Los días siguientes pasaron entre talleres, piscina, visitas y un esfuerzo enorme por aprenderme en el menor tiempo posible más de 20 nombres (tengo que confesar que “rebauticé” varias veces a más de uno); además de hacer que ellos se aprendieran el mío. En esos días me volví guía de turista en los museos, socorrista en las piscinas y una artista famosa que volvía siempre a casa con las manos, brazos y ropa manchados de pintura. La mejor manera de cerrar las actividades y que hacía que me levantara el día siguiente muy temprano era ver esas caritas por las tardes llenas de ilusión preguntándote ¿vas a venir mañana? Descubrí que sí hay algo mejor que un café para comenzar tu día y es un abrazo de un pequeño sonriente que se cuelga de tu cuello llamándote por tu nombre, que está feliz de que hayas llegado. Estar con ellos es también mucha responsabilidad y trabajo físico, pero es muy gratificante devolverle los críos a los padres, felices, cansados y sin pupas nuevas. 
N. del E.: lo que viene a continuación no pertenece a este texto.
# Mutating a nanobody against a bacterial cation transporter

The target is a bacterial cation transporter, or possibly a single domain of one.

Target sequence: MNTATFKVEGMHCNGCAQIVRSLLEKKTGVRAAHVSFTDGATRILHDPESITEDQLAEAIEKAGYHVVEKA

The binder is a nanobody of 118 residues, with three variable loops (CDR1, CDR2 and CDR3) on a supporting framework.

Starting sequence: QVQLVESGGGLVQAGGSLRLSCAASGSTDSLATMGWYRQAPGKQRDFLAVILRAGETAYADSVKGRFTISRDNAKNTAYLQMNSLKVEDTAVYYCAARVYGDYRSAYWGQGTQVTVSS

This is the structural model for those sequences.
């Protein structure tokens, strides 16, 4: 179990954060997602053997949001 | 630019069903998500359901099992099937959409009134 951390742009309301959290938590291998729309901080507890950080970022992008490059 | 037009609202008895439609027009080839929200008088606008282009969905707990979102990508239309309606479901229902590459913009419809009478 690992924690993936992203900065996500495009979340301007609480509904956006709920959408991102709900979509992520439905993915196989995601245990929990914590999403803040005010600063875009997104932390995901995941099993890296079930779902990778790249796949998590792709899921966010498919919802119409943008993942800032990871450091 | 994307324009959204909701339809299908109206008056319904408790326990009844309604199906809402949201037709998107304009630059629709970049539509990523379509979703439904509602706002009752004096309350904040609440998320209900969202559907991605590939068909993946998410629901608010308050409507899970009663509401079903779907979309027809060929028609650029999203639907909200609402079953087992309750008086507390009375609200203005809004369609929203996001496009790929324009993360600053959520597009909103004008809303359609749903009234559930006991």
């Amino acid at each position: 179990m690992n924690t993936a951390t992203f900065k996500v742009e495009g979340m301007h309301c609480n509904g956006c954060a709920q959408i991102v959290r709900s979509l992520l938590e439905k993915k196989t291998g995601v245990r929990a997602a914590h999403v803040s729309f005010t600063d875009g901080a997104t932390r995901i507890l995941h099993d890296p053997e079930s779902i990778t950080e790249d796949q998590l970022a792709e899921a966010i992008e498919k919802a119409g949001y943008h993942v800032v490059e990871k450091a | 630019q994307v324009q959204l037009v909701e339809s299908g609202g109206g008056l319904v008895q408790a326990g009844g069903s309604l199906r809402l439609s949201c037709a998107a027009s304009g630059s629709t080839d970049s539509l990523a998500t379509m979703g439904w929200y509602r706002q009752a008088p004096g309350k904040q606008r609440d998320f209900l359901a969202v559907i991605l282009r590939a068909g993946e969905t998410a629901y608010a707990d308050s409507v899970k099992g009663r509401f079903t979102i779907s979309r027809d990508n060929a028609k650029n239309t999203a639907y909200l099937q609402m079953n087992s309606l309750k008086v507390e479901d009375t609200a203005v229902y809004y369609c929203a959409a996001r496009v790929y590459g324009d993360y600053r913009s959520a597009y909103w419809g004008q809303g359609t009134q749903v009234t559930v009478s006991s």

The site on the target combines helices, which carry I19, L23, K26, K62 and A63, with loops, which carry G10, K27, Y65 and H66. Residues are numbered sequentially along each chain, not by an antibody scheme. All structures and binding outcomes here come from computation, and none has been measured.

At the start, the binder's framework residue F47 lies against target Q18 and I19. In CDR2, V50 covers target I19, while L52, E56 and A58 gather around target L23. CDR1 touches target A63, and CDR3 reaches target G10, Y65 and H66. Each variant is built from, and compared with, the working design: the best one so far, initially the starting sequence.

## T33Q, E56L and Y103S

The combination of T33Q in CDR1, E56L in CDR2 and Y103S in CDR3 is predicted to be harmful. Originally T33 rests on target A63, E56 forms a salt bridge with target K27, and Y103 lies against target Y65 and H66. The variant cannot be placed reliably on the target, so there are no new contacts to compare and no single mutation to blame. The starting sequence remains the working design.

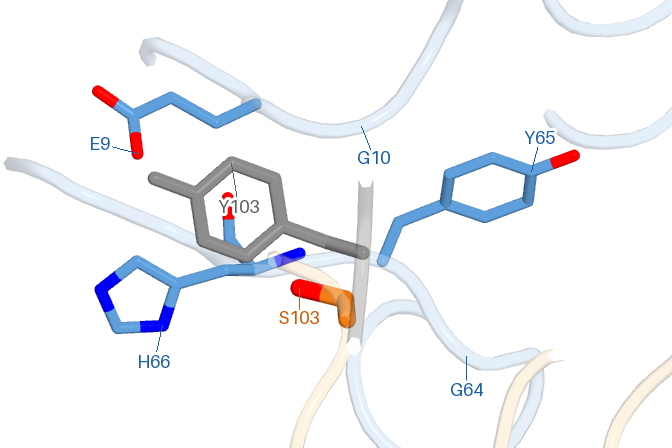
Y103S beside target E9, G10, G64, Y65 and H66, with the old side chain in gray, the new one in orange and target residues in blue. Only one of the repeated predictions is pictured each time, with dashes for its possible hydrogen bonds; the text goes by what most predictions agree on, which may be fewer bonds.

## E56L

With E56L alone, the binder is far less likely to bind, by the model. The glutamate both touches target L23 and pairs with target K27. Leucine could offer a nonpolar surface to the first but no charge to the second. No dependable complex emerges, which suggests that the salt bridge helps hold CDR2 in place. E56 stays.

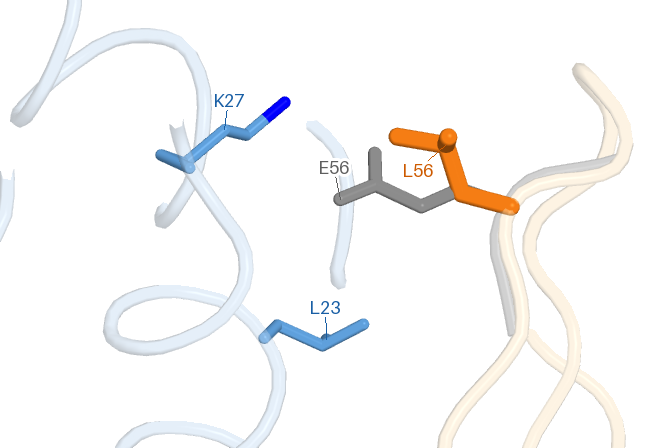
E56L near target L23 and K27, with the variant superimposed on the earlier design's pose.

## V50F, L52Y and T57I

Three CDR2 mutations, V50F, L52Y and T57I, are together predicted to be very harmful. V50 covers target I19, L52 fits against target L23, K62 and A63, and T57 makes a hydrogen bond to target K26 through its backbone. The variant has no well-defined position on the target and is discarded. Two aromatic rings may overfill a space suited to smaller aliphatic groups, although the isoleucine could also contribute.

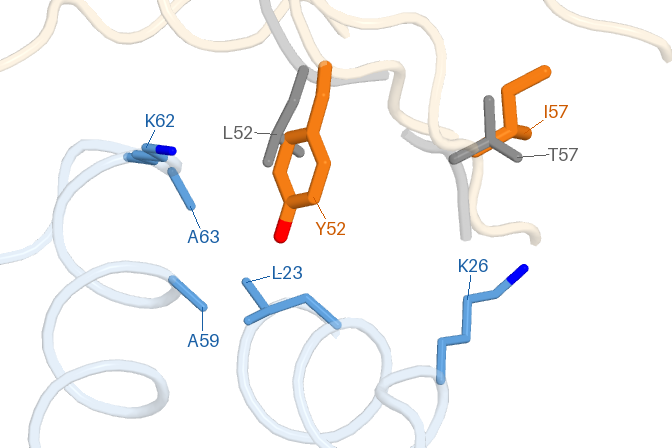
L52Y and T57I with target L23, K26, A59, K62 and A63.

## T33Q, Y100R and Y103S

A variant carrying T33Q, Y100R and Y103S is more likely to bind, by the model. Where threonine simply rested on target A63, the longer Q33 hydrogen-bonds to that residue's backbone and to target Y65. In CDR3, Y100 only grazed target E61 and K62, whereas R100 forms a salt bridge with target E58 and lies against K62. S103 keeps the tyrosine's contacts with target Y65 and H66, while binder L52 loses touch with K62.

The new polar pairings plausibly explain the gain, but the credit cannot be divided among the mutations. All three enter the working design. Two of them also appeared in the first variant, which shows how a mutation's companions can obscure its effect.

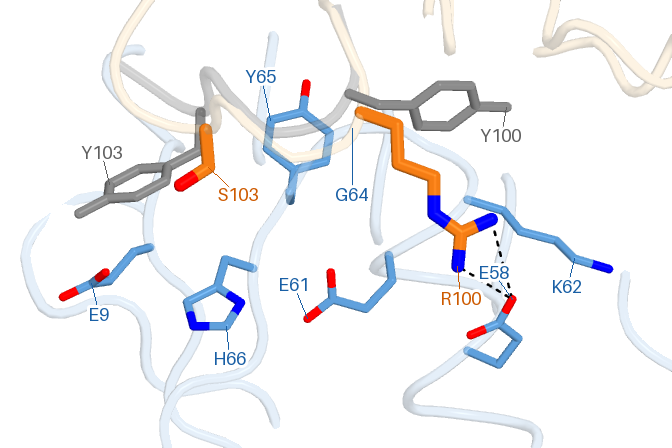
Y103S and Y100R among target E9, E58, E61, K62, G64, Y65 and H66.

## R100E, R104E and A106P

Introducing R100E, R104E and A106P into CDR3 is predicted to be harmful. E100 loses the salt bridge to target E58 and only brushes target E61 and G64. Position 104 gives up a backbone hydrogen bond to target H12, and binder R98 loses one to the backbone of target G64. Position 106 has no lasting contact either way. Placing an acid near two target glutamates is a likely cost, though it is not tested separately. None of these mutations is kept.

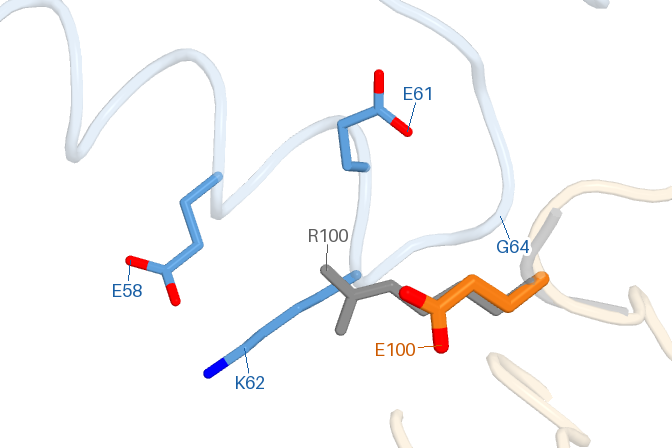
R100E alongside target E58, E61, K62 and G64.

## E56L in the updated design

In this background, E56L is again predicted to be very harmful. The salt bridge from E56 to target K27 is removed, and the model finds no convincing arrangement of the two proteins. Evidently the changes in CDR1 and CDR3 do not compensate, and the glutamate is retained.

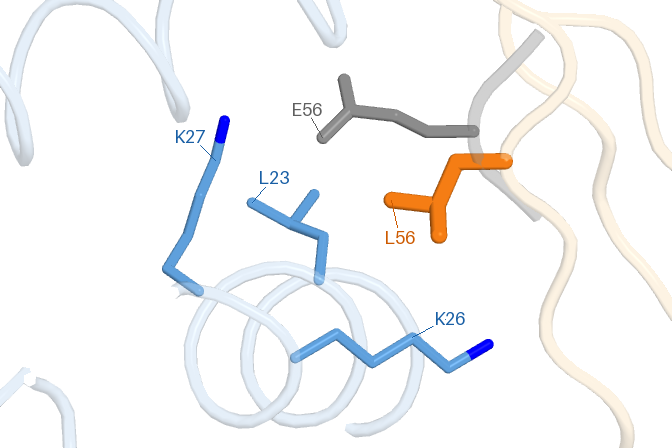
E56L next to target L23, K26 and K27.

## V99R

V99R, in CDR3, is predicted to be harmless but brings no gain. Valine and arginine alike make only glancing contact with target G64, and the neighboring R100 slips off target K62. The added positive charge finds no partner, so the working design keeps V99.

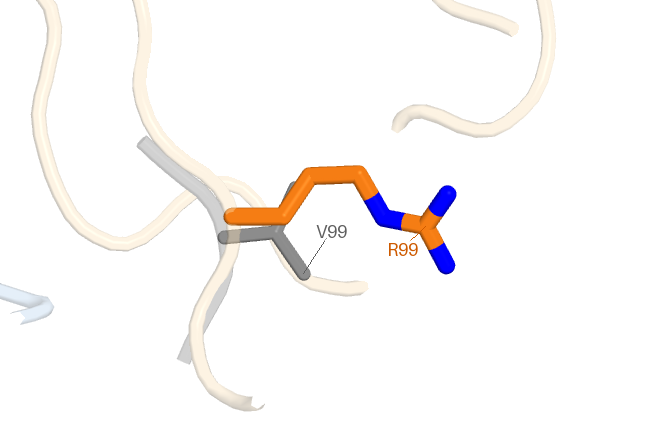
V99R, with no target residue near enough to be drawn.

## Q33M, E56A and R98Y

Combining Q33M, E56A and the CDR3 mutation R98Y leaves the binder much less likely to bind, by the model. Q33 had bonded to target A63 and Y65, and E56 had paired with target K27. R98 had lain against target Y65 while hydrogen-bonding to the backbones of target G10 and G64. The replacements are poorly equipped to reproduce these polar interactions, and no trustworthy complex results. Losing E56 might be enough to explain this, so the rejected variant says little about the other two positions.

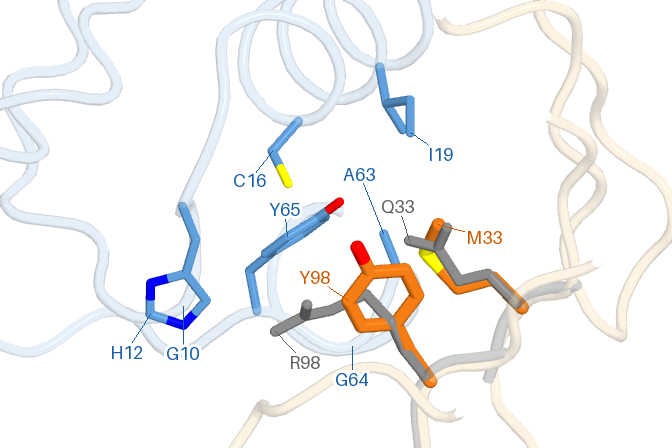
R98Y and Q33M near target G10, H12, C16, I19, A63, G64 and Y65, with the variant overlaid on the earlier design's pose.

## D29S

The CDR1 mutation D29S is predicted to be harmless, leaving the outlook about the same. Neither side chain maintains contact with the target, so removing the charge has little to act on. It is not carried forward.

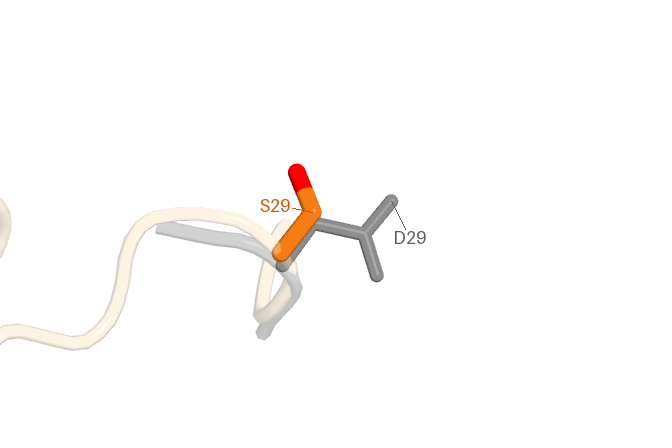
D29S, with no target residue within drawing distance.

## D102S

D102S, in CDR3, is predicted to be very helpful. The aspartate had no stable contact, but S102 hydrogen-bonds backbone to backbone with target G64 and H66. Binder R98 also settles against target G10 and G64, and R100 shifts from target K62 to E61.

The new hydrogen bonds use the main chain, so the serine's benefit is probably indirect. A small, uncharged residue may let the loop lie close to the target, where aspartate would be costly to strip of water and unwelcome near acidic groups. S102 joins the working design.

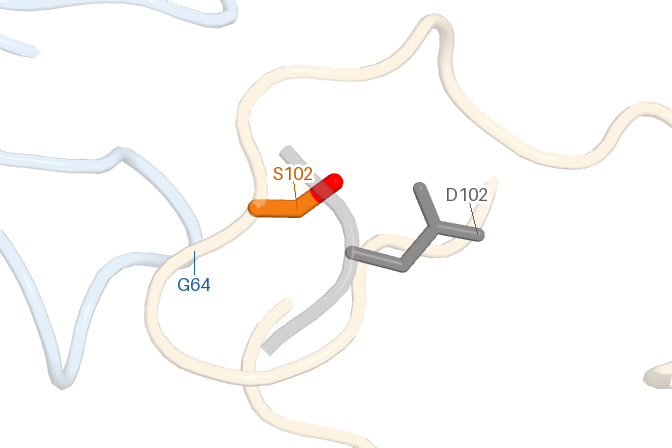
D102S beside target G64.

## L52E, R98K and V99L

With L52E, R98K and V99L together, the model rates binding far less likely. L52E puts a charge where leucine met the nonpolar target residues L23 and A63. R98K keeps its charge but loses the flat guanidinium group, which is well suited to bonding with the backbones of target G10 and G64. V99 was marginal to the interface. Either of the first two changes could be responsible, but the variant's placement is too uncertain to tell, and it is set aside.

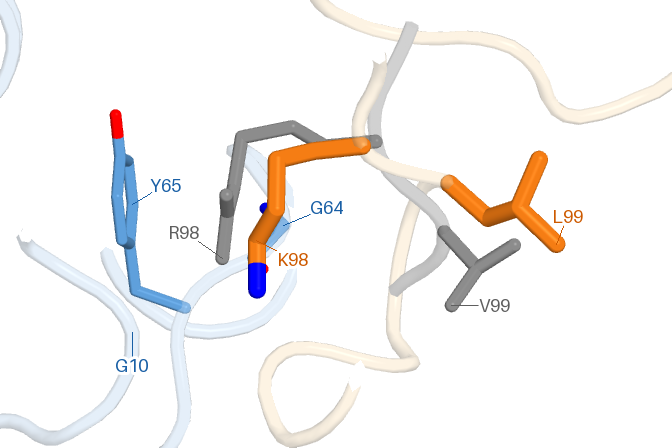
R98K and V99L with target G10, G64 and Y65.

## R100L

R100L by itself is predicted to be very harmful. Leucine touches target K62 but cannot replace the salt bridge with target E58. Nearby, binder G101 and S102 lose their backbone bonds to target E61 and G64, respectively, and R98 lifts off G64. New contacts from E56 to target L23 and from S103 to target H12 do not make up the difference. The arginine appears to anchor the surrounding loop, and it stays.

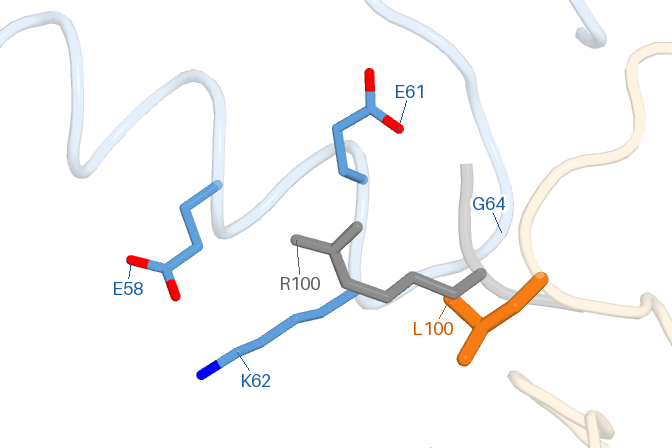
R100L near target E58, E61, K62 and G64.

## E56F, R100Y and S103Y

Mi vida en estas semanas ha cambiado mucho, me la paso pensando en los niños, en qué juegos les puedo poner y en que ya los extraño aun cuando todavía no se termina el curso. Este verano ha sido muy diferente de los demás, pero para bien y espero poder volver a tener la oportunidad de participar en otras actividades como voluntaria y seguramente intentare seguir trabajando con estos mismos peques que me los llevo en el corazón a todos y que deseo que sean muy felices y que tengan una vida hermosa.


Finalmente quisiera decir que entré como voluntaria a Cáritas en esta colonia urbana pensando que era yo la que les daba mi tiempo a los pequeños; pero nunca me imaginé que en realidad eran ellos los que me iban a dar a mi tanto amor… éste es el milagro del voluntariado en Cáritas.